The consumer sports technology industry is not new, but it is not fully mature, either. So this is a great time to join the industry in the sports performance and activity monitoring space.

Imagine a triangle and its three corners. One corner is the metabolic performance metrics. Another is the aerobic performance metrics. The third corner is called the anaerobic performance metrics — and these are the metrics that are all about power, with the most famous metric in that group called the lactate threshold.

No one has been able to truly tap into measuring the anaerobic performance metrics through a wearable device that is non-intrusive, comfortable to use, affordable and accessible. There is still a lot of work that can be done in that space.

There is frontier research appearing by scientists who are starting to try and measure lactate through breath analysis, too. In the future, our hope is that we will be able to offer those types of metrics and information, so the three sides of the triangle are complete. But in the meantime, this remains unsolved.

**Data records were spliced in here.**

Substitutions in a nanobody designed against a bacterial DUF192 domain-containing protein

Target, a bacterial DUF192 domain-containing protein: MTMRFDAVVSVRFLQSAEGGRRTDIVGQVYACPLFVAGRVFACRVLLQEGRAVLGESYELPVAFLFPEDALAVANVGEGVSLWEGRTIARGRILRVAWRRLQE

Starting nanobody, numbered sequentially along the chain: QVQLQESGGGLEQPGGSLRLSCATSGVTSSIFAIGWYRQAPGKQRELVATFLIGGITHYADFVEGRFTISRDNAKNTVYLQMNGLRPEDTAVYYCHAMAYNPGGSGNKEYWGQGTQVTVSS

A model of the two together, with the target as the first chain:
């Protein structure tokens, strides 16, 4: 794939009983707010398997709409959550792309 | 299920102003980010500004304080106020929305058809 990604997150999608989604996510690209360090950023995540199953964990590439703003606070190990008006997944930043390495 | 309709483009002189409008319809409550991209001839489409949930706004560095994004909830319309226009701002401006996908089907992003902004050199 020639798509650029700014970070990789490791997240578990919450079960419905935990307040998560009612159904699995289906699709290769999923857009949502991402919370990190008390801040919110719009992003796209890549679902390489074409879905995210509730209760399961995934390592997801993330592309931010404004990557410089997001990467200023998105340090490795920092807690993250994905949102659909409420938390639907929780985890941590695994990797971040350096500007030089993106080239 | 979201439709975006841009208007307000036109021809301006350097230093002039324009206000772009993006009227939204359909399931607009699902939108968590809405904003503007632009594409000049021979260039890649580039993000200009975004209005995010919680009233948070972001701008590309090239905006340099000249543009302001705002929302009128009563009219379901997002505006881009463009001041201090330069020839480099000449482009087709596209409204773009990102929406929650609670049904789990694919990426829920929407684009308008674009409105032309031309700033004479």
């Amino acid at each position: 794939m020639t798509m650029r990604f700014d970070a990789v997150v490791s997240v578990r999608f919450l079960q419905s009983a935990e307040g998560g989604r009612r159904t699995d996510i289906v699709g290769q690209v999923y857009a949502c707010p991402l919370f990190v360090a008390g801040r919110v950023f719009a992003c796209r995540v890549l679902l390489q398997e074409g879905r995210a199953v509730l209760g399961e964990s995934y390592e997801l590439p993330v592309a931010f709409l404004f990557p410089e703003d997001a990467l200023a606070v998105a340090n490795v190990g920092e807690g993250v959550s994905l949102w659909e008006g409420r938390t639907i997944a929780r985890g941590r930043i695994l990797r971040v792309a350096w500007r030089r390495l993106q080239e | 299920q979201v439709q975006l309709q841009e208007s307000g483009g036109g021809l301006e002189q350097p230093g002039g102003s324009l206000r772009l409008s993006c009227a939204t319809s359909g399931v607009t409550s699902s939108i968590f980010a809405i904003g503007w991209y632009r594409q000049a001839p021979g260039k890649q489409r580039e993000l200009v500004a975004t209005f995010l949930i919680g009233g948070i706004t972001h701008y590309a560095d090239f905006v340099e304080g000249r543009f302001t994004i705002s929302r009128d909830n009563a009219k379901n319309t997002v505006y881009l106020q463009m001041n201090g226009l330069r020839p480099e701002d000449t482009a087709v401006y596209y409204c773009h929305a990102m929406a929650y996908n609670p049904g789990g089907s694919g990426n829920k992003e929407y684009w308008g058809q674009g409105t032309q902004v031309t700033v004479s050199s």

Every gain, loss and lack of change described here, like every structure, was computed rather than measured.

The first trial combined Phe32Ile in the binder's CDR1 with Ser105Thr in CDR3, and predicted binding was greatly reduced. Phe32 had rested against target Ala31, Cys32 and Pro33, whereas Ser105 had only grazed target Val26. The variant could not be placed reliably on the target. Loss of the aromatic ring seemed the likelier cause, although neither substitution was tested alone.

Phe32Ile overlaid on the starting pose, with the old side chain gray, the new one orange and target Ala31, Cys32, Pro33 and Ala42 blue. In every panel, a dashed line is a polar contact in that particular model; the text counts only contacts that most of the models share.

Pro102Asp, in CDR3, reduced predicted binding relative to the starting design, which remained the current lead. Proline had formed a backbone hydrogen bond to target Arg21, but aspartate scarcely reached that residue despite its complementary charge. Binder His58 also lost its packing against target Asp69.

10. What’s next for Unlimitech?

Unlimitech is currently concluding its first external round of fundraising  in the UK. We are aiming to close the round in the following month, and that will allow us to put the first masks on the market soon thereafter. It will be a closed trial deployment. We are planning to do it in Cambridge (UK) so we can monitor the use of the device closely and, by the end of the year, we are planning to  further partner with interested parties in the US.

At the same time, we are looking at how the mask could be deployed for medical uses in the future, amid our complicated times with the crisis of COVID-19.

Enabling scientists to measure and monitor key biomarkers in real-time, in an affordable way, in a mobile way, as part of their studies in respiratory diseases could unlock a lot of major opportunities and discoveries in the future. That is mostly the angle we are looking at it from and is definitely something we would like to look into as part of our future plans.